刑事古典学派中威慑论与报应论在刑罚目的上的分歧,是由其对意志自由的不同理解所决定。康德、黑格尔主张的是先验的意志自由论,根据这种意志自由论,人作为理性的存在,是完全超越感性与经验的,人本身是自满自足的目的,不能作为工具。因此,人的意志自由是绝对的。例如康德认为,人在做任何一件行为时,只要不是精神失常,都是在具有自觉意识的意志支配下去做的,这里便面临着意志自律,具有决定和选择的自由。可以做也可以不做,可以这样做也可以那样做。尽管最终怎样做了是可以从因果律中找到原因,但在当时决定和选择,却是自由的,是可以决定和选择遵循或不遵循道德律令的,因此他对自己的这个行为便负有道德上的责任。[81]由此可见,根据康德、黑格尔的先验的意志自由论,刑罚的根据只在于人的理性自身,刑罚的目的也只在于通过报应满足理性的要求。贝卡里亚、边沁及费尔巴哈主张的是感性的意志自由论,根据这种意志自由论,人对自己的行为虽然具有选择的自由,但这种自由不是先验的与超感性的,而是受人的趋利避害本性支配的。因此,立法者可以利用功利原则,通过人的意志自由来调节人的行为,因而通过惩治犯罪人达到预防犯罪的目的是可能的。应当指出,威慑论与报应论尽管在对意志自由的理解上存在分歧,但其刑罚理论都是建立在具有意志自由的理性人的假设之上,这是共同的人性基础。
三、立法的人性分析
刑事古典学派不仅对犯罪人是理性假设,对立法者也是理性假设。立法者作为理性人,可以预先对一切犯罪行为作出完美的规定。因而,一般来说,刑事古典学派都是刑法典的热烈推崇者,尤其是主张罪刑法定主义。

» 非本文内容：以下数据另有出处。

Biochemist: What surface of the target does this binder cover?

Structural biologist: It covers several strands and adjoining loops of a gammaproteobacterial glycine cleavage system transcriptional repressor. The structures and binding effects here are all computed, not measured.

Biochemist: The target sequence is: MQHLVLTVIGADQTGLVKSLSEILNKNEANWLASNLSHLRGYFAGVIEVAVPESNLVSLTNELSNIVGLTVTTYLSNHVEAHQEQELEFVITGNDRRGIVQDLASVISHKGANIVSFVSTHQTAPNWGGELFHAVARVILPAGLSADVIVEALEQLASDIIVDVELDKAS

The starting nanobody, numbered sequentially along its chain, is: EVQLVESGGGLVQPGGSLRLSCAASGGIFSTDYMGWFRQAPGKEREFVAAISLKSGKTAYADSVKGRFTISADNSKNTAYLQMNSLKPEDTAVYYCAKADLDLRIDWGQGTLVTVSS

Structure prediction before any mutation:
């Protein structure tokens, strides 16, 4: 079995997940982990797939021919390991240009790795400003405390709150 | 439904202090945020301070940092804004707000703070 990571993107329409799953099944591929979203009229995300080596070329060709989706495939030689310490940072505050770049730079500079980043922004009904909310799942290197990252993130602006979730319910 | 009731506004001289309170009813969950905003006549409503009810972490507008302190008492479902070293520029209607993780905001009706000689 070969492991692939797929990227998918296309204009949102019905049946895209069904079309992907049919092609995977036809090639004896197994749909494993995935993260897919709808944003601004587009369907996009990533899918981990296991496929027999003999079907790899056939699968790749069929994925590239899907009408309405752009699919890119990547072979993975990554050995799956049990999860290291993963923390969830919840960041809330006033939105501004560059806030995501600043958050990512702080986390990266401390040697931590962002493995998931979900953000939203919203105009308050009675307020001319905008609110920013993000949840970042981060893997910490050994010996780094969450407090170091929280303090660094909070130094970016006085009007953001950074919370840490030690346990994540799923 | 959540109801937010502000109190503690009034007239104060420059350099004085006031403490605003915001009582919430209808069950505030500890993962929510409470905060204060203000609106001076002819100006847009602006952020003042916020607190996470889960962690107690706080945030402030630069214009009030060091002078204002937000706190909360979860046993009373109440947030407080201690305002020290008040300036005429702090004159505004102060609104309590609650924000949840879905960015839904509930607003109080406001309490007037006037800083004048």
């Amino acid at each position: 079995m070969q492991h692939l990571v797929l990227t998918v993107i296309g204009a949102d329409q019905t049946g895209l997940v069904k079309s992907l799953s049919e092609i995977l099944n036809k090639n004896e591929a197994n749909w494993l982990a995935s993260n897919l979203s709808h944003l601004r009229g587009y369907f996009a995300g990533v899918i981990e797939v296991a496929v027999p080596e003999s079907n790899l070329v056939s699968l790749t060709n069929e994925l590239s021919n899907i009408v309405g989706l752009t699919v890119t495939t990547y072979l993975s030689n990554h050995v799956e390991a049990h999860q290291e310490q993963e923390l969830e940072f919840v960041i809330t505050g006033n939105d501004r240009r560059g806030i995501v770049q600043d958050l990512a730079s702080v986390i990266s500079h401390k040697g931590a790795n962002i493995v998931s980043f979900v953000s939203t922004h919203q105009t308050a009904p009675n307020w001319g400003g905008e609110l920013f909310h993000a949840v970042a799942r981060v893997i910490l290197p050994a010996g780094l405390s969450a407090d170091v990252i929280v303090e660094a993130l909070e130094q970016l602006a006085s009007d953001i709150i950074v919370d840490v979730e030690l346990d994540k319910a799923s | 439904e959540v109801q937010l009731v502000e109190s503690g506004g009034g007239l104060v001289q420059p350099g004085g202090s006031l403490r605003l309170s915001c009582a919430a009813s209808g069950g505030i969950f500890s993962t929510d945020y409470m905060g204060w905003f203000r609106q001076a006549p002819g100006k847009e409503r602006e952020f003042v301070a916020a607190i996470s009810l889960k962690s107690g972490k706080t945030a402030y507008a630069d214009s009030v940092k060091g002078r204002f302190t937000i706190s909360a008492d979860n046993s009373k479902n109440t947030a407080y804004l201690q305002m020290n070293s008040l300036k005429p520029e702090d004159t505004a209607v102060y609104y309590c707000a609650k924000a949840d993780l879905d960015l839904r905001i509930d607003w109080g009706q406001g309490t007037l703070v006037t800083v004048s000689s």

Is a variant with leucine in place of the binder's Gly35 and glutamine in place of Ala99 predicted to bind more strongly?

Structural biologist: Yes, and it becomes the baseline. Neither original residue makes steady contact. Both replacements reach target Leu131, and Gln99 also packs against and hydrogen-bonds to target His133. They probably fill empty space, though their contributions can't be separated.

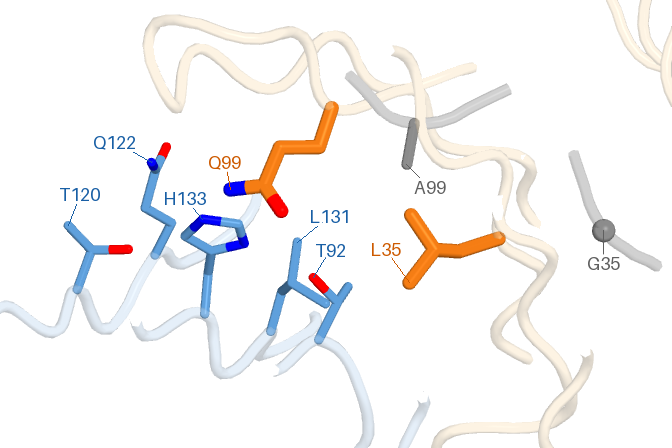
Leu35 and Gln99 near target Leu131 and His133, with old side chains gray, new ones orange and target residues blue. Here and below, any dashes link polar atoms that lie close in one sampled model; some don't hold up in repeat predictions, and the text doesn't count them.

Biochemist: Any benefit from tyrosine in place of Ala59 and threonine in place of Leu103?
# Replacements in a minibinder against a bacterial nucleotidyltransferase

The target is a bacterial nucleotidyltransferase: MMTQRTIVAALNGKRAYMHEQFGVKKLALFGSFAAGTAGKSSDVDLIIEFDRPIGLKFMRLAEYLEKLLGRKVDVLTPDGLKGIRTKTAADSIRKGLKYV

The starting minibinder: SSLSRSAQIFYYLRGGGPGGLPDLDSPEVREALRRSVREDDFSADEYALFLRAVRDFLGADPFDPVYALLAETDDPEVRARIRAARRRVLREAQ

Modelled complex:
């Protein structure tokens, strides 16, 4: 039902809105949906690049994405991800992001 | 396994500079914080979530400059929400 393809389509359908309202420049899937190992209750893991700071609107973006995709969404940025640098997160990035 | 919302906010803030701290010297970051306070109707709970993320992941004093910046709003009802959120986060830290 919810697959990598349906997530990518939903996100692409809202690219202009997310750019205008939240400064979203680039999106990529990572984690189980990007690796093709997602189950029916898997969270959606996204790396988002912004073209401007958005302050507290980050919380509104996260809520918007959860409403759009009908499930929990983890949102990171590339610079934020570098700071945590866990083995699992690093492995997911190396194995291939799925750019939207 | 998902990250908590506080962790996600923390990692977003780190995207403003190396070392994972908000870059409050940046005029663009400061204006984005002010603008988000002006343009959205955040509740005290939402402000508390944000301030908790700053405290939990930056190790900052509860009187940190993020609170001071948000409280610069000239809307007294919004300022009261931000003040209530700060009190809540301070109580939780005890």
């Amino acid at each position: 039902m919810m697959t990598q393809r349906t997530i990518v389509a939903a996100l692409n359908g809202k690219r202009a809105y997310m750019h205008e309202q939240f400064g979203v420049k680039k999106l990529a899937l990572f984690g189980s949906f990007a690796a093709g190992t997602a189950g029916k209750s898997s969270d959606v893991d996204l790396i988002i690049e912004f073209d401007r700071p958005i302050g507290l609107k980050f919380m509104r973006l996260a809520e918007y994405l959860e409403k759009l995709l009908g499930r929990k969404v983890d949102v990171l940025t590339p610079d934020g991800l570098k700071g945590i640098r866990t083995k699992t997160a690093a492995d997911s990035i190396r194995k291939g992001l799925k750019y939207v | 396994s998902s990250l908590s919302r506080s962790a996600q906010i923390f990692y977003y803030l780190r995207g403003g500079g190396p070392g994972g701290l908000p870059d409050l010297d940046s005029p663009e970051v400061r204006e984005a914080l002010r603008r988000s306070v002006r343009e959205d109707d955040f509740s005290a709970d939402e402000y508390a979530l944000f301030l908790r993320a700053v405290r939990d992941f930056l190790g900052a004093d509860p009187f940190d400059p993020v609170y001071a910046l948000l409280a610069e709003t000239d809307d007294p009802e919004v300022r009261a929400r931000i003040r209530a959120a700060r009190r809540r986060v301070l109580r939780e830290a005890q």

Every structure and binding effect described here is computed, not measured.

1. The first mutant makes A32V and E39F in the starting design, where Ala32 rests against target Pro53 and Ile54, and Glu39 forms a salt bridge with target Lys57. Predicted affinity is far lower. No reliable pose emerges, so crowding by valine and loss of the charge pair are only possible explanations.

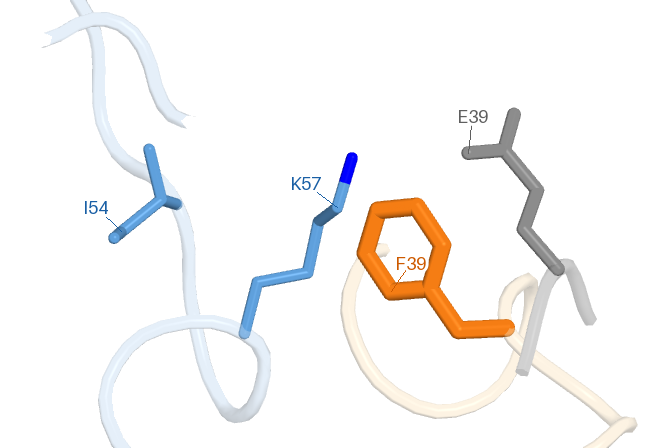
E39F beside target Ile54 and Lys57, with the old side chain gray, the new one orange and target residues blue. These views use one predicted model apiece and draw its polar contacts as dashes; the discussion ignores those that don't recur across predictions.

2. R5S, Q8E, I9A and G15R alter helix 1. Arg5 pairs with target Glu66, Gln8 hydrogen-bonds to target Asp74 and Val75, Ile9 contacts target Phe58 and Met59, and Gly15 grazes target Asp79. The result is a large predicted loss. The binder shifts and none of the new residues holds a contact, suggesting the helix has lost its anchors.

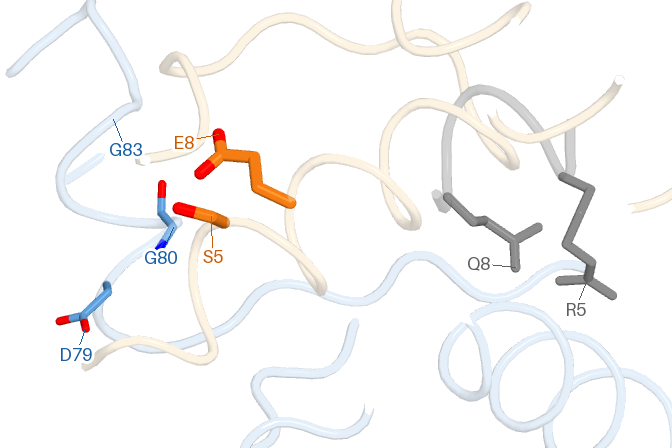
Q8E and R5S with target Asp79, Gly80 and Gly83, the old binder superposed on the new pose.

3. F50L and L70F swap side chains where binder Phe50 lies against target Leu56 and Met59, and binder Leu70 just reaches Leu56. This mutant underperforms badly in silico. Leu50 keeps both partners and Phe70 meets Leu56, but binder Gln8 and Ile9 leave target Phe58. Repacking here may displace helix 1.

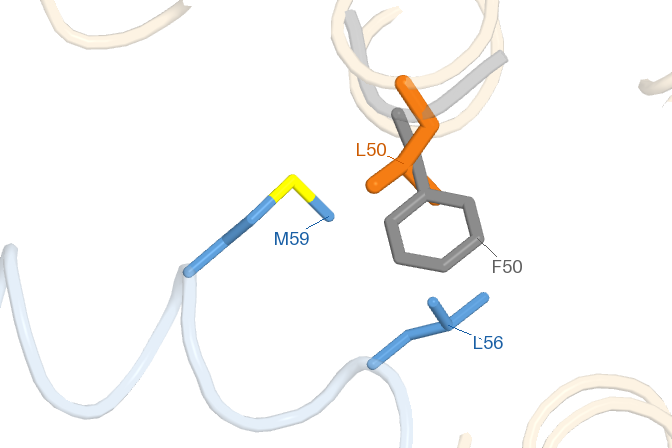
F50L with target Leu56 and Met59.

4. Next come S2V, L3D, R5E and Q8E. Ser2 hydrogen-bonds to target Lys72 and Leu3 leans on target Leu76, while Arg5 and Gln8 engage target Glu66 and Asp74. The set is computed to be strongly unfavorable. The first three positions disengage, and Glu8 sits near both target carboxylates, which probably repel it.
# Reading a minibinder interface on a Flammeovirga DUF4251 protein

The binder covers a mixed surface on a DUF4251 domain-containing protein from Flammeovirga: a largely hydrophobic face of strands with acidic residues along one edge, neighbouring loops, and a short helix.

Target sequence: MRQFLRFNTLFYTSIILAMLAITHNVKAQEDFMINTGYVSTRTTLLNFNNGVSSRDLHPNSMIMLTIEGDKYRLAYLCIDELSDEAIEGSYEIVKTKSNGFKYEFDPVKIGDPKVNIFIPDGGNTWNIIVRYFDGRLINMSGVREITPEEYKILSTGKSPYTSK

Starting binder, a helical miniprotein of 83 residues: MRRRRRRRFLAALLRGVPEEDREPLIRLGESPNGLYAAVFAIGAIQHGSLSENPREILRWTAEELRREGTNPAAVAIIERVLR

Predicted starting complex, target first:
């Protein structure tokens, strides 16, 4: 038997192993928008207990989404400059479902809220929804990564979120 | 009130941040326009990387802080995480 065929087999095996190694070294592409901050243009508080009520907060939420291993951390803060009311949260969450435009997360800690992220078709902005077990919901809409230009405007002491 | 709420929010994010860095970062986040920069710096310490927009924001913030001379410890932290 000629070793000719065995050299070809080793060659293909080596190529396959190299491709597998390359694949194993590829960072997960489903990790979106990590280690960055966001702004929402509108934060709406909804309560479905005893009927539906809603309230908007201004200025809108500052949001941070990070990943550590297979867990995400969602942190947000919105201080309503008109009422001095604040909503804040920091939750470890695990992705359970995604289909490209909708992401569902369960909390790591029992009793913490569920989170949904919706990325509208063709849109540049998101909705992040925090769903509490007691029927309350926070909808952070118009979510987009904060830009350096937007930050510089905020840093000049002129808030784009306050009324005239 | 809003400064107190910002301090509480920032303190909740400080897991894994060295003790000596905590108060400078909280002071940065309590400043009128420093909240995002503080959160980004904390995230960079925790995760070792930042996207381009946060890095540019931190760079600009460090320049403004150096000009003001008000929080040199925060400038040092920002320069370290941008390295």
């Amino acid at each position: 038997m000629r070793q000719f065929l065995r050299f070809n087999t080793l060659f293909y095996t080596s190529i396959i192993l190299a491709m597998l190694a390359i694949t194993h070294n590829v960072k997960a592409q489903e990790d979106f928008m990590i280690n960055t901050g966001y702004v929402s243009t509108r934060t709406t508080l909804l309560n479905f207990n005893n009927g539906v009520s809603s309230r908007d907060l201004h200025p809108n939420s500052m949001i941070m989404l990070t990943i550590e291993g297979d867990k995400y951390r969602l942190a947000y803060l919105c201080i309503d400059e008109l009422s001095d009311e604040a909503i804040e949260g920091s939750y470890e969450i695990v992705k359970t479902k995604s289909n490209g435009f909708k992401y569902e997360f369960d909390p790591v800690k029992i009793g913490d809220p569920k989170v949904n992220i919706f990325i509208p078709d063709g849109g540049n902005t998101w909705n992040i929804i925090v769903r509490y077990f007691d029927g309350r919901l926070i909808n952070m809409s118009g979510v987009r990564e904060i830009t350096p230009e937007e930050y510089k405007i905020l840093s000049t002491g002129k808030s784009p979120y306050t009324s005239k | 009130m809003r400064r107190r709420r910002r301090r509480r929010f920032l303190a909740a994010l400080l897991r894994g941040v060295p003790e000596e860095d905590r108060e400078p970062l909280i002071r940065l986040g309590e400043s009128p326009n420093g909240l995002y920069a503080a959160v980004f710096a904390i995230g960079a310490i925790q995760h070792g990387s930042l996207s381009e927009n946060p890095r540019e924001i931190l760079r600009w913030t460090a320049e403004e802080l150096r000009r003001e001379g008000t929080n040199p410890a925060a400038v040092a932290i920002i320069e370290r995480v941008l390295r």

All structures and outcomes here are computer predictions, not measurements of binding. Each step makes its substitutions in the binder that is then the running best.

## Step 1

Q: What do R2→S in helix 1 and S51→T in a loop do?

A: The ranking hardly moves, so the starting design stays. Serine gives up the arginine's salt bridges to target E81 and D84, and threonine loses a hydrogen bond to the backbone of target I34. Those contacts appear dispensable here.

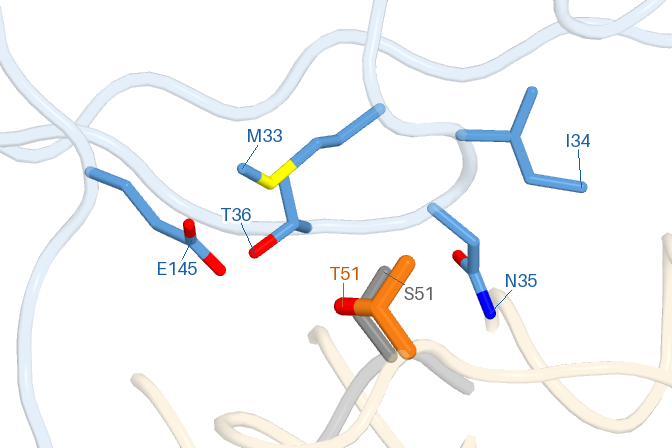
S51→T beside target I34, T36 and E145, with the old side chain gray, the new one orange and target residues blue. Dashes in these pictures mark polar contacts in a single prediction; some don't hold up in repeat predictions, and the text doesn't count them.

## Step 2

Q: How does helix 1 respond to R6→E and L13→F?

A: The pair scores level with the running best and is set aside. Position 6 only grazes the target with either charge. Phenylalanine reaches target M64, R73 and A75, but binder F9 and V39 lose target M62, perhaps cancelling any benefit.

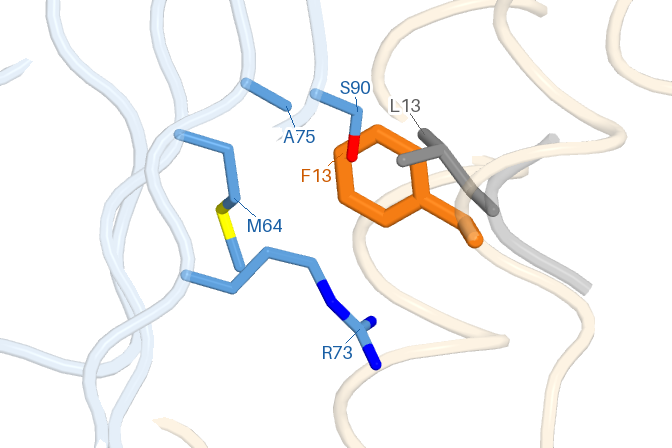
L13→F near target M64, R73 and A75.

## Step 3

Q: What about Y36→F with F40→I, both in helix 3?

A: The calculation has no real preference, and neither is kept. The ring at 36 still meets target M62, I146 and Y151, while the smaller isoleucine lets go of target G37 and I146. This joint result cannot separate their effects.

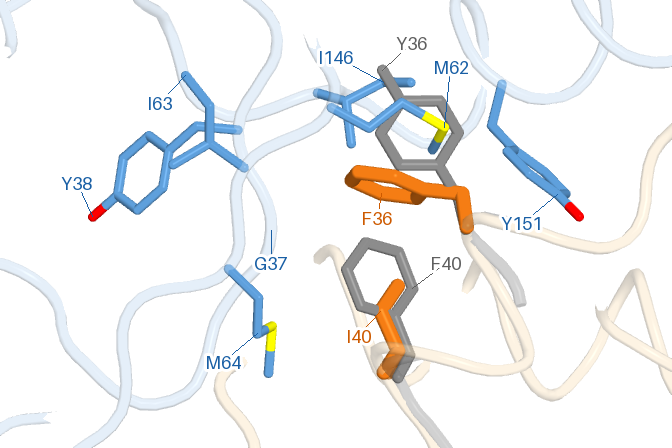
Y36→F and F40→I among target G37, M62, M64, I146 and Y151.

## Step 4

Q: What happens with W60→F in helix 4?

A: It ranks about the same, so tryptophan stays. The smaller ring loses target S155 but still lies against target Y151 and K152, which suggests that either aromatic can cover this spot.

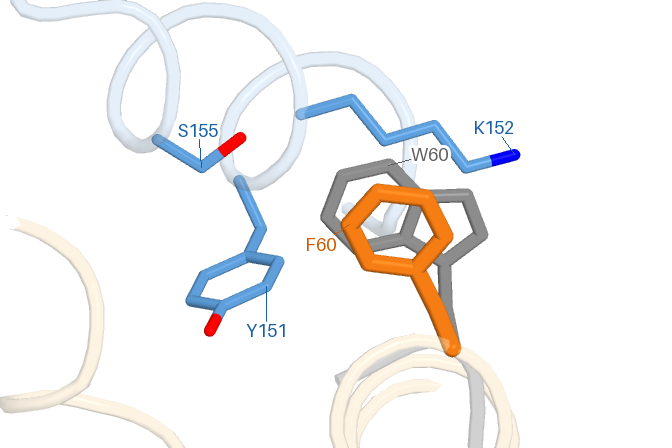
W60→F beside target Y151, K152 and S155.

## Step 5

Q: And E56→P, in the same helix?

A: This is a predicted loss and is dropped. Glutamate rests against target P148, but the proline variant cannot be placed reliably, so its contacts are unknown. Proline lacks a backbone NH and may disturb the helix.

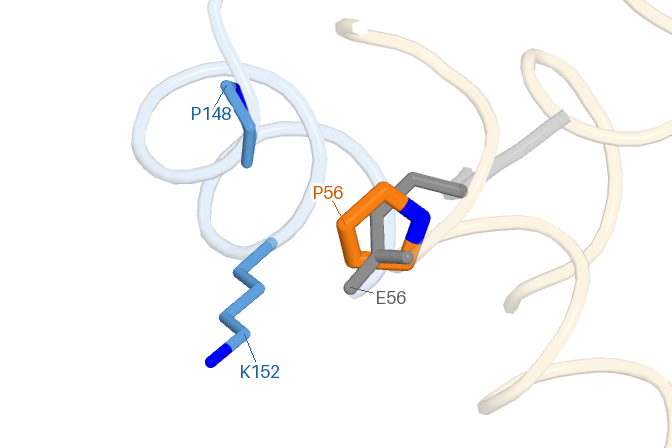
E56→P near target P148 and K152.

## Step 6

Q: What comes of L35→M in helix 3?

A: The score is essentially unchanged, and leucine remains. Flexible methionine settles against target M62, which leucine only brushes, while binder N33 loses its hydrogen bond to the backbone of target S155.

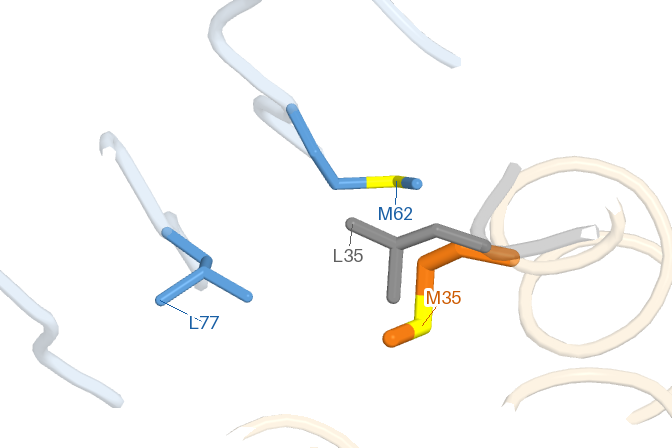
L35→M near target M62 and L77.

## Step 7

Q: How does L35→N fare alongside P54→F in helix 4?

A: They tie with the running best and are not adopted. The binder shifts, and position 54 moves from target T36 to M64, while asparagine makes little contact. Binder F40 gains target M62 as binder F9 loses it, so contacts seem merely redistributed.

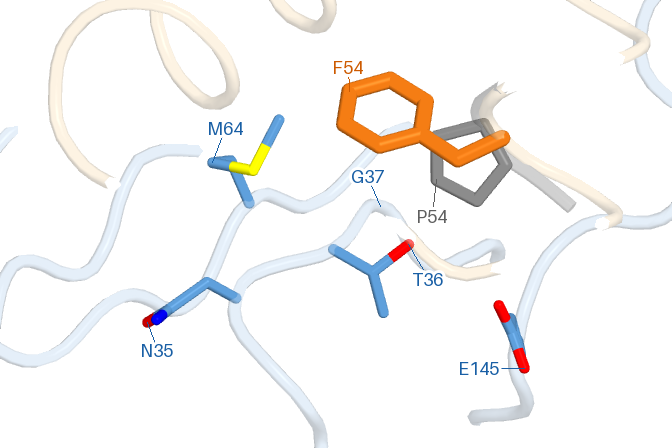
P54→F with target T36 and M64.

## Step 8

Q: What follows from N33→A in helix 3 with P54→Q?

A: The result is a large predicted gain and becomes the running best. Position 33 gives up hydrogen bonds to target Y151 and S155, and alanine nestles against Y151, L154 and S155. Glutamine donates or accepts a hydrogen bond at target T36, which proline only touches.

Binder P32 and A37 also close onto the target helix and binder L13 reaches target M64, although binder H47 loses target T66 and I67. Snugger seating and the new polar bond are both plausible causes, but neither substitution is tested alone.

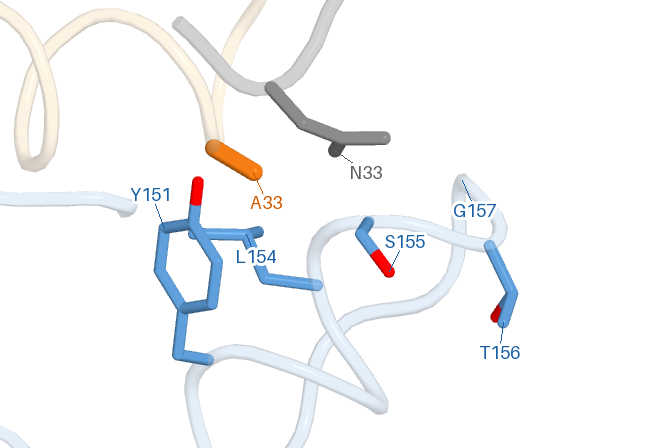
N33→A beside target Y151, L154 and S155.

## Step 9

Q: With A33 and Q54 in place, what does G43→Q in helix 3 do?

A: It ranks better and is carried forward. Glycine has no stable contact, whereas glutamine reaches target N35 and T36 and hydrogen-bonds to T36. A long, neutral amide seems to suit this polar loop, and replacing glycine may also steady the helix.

罪刑法定主义要求对犯罪与刑罚以文字的形式明文规定下来,这实际上是把刑法典看做公民与国家之间的一种约法,这种思想来自于社会契约论。贝卡里亚继承了孟德斯鸠关于社会契约论的思想,由此阐发法律的起源与刑罚权的产生。贝卡里亚指出,在自然状态下,离群索居的人们被连续的战争状态弄得筋疲力尽,也无力享受那种由于朝不保夕而变得空有其名的自由,法律就是把这些人联合成社会的条件。人们牺牲一部分自由是为了平安无忧地享受剩下的那份自由。为了切身利益而牺牲的这一份份自由总合起来,就形成了一个国家的君权。君主就是这一份份自由的合法保存者和管理者。正是这种需要迫使人们割让自己的一部分自由,而且,无疑每个人都希望交给公共保存的那份自由尽量少些,只要足以让别人保护自己就行了。这一份份最少量自由的结晶形成惩罚权。[82]由此可见,根据贝卡里亚的观点,刑罚权是公民通过社会契约将自己的一部分尽可能少的自由转让给国家而形成的一种权利,这种权利受到法律的限制。贝卡里亚指出:只有法律才能为犯罪规定刑罚。只有代表根据社会契约而联合起来的整个社会的立法者才拥有这一权威。任何司法官员(他是社会的一部分)都不能自命公正地对该社会的另一成员科处刑罚。超越法律限度的刑罚就不再是一种正义的刑罚。因此,任何一个司法官员都不得以热忱或公共福利为借口,增加对犯罪公民的既定刑罚。[83]贝卡里亚在这里表达了用法律来限制刑罚权的观点,体现对公民权利的保障。法律是以条文形式表现出来的,法律条文是一种文字,贝卡里亚对于文字的确定性十分推崇,尤其是指出文字在社会管理中的重要性。贝卡里亚指出:一个社会如果没有成文的东西,就绝不会具有稳定的管理形式。在稳定的管理形式中,力量来自于整体,而不是局部的社会;法律只依据普遍意志才能修改,也不会蜕变成私人利益的杂烩。经验和理性告诉我们:人类传统的可靠性和确定性,随着逐渐远离其起源而削弱。如果不建立一座社会契约的坚固石碑,法律怎么能抵抗得住时间和欲望的必然侵袭呢?[84]贝卡里亚对成文的东西的崇拜,使他坚定地相信唯有成文的法律才能以确定不移的形式将公民的行为纳入理性的轨道,并以此限制法官的擅断。为此,贝卡里亚对立法提出了明确性的要求,认为法律的含混性是一个弊端。立法者应当对引起疑惑的词句作必要的修改,力求准确,并且阻止人们进行致命的自由解释,而这正是擅断和徇私的源泉。贝卡里亚更反对用一种人民所不了解的语言制定法律,这就使人民处于对少数法律解释者的依赖地位,而无从掌握自己的自由,或处置自己的命运。这种语言把一部庄重的公共典籍简直变成了一本家用私书。贝卡里亚相信:了解和掌握神圣法典的人越多,犯罪就越少。因为,对刑罚的无知和刑罚的捉摸不定,无疑会帮助欲望强词夺理。[85]由此,贝卡里亚总结出一条普遍公理:为了不使刑罚成为某人或某些人对其他公民施加的暴行,从本质上来说,刑罚应该是公开的、及时的、必需的,在既定条件下尽量轻微的,同犯罪相对称的并由法律规定的。[86]这里所谓刑罚应当是由法律规定的,就是指罪刑应当是法定的,这也就是贝卡里亚的罪刑法定思想,可以说,罪刑法定主义是贝卡里亚立法思想的精髓。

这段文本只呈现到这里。